▶ **EXERCISE INSTRUCTIONS**:
The material beneath this line should be printed exactly, with its pictures omitted.

▶ **DATA EXCERPTS**:
=== Begin Enclosure ===
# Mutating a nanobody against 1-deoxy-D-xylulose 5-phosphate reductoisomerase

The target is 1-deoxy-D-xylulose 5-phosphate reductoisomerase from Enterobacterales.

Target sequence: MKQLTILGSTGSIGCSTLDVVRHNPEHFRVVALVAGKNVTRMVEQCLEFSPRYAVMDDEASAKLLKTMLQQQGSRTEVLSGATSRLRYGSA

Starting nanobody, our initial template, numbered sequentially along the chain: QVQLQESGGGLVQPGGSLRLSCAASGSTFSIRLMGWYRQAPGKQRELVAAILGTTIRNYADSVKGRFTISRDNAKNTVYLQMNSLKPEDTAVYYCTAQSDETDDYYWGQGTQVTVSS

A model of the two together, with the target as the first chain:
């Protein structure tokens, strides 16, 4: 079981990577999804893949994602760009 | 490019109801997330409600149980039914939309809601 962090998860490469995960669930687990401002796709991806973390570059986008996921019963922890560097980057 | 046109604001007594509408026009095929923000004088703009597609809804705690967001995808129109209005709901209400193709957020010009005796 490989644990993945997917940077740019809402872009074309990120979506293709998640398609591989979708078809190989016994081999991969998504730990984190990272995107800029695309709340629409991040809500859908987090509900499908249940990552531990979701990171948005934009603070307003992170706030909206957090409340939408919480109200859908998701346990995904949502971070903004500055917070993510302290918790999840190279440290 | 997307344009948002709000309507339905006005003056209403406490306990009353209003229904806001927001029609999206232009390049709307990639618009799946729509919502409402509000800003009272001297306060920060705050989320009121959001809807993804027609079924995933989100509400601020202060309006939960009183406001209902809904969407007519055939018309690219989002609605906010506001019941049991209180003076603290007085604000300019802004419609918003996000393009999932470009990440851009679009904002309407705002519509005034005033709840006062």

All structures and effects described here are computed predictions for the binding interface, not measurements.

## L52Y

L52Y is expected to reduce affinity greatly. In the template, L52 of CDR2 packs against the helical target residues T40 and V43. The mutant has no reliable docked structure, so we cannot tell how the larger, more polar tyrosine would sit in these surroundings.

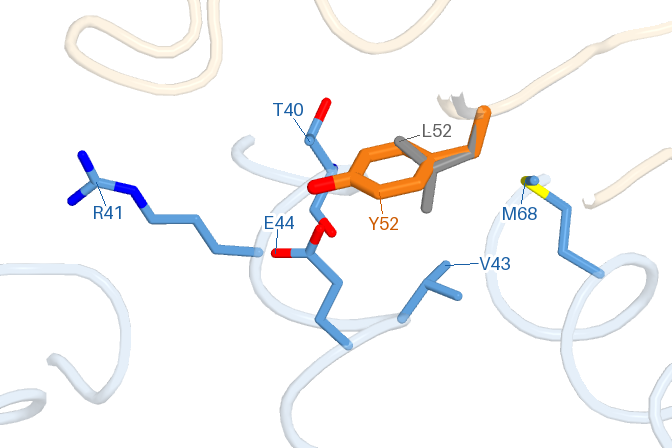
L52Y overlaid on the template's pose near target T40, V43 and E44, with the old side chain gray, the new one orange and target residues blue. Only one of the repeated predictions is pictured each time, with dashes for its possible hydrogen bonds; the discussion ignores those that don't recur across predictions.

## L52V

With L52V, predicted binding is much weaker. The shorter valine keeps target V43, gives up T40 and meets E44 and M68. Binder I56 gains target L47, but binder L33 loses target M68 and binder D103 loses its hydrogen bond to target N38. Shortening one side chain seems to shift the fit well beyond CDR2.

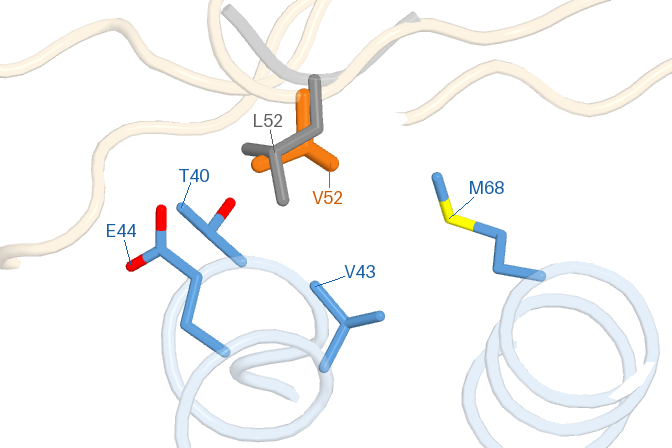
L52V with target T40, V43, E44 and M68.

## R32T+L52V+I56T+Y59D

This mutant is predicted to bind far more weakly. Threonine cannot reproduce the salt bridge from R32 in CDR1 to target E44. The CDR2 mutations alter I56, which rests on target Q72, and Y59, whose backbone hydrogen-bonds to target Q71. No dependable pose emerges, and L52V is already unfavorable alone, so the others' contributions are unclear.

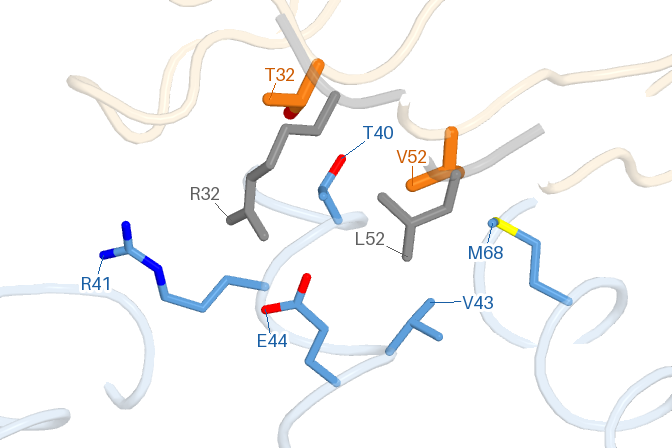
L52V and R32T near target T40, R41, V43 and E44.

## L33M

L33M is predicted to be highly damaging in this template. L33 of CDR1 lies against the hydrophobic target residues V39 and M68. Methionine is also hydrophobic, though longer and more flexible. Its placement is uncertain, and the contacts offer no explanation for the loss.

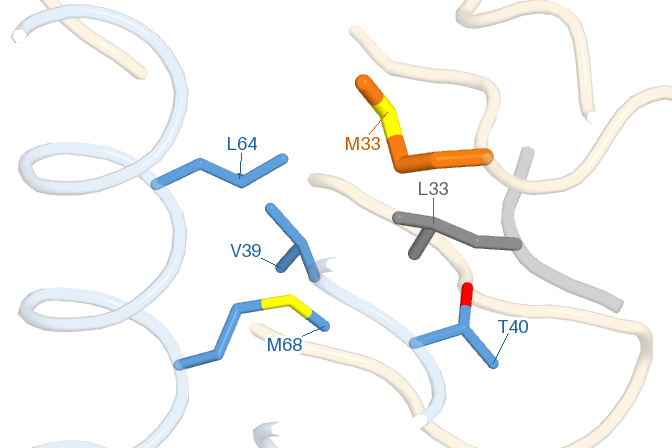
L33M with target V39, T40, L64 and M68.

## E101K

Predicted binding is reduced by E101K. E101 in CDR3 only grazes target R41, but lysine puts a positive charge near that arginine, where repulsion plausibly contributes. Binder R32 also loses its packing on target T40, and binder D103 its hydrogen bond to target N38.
=== End Enclosure ===
▶ **SOLUTION FOR THIS PROBLEM**:
# Mutating a nanobody against 1-deoxy-D-xylulose 5-phosphate reductoisomerase

The target is 1-deoxy-D-xylulose 5-phosphate reductoisomerase from Enterobacterales.

Target sequence: MKQLTILGSTGSIGCSTLDVVRHNPEHFRVVALVAGKNVTRMVEQCLEFSPRYAVMDDEASAKLLKTMLQQQGSRTEVLSGATSRLRYGSA

Starting nanobody, our initial template, numbered sequentially along the chain: QVQLQESGGGLVQPGGSLRLSCAASGSTFSIRLMGWYRQAPGKQRELVAAILGTTIRNYADSVKGRFTISRDNAKNTVYLQMNSLKPEDTAVYYCTAQSDETDDYYWGQGTQVTVSS

A model of the two together, with the target as the first chain:
């Protein structure tokens, strides 16, 4: 079981990577999804893949994602760009 | 490019109801997330409600149980039914939309809601 962090998860490469995960669930687990401002796709991806973390570059986008996921019963922890560097980057 | 046109604001007594509408026009095929923000004088703009597609809804705690967001995808129109209005709901209400193709957020010009005796 490989644990993945997917940077740019809402872009074309990120979506293709998640398609591989979708078809190989016994081999991969998504730990984190990272995107800029695309709340629409991040809500859908987090509900499908249940990552531990979701990171948005934009603070307003992170706030909206957090409340939408919480109200859908998701346990995904949502971070903004500055917070993510302290918790999840190279440290 | 997307344009948002709000309507339905006005003056209403406490306990009353209003229904806001927001029609999206232009390049709307990639618009799946729509919502409402509000800003009272001297306060920060705050989320009121959001809807993804027609079924995933989100509400601020202060309006939960009183406001209902809904969407007519055939018309690219989002609605906010506001019941049991209180003076603290007085604000300019802004419609918003996000393009999932470009990440851009679009904002309407705002519509005034005033709840006062």

All structures and effects described here are computed predictions for the binding interface, not measurements.

## L52Y

L52Y is expected to reduce affinity greatly. In the template, L52 of CDR2 packs against the helical target residues T40 and V43. The mutant has no reliable docked structure, so we cannot tell how the larger, more polar tyrosine would sit in these surroundings.

L52Y overlaid on the template's pose near target T40, V43 and E44, with the old side chain gray, the new one orange and target residues blue. Only one of the repeated predictions is pictured each time, with dashes for its possible hydrogen bonds; the discussion ignores those that don't recur across predictions.

## L52V

With L52V, predicted binding is much weaker. The shorter valine keeps target V43, gives up T40 and meets E44 and M68. Binder I56 gains target L47, but binder L33 loses target M68 and binder D103 loses its hydrogen bond to target N38. Shortening one side chain seems to shift the fit well beyond CDR2.

L52V with target T40, V43, E44 and M68.

## R32T+L52V+I56T+Y59D

This mutant is predicted to bind far more weakly. Threonine cannot reproduce the salt bridge from R32 in CDR1 to target E44. The CDR2 mutations alter I56, which rests on target Q72, and Y59, whose backbone hydrogen-bonds to target Q71. No dependable pose emerges, and L52V is already unfavorable alone, so the others' contributions are unclear.

L52V and R32T near target T40, R41, V43 and E44.

## L33M

L33M is predicted to be highly damaging in this template. L33 of CDR1 lies against the hydrophobic target residues V39 and M68. Methionine is also hydrophobic, though longer and more flexible. Its placement is uncertain, and the contacts offer no explanation for the loss.

L33M with target V39, T40, L64 and M68.

## E101K

Predicted binding is reduced by E101K. E101 in CDR3 only grazes target R41, but lysine puts a positive charge near that arginine, where repulsion plausibly contributes. Binder R32 also loses its packing on target T40, and binder D103 its hydrogen bond to target N38.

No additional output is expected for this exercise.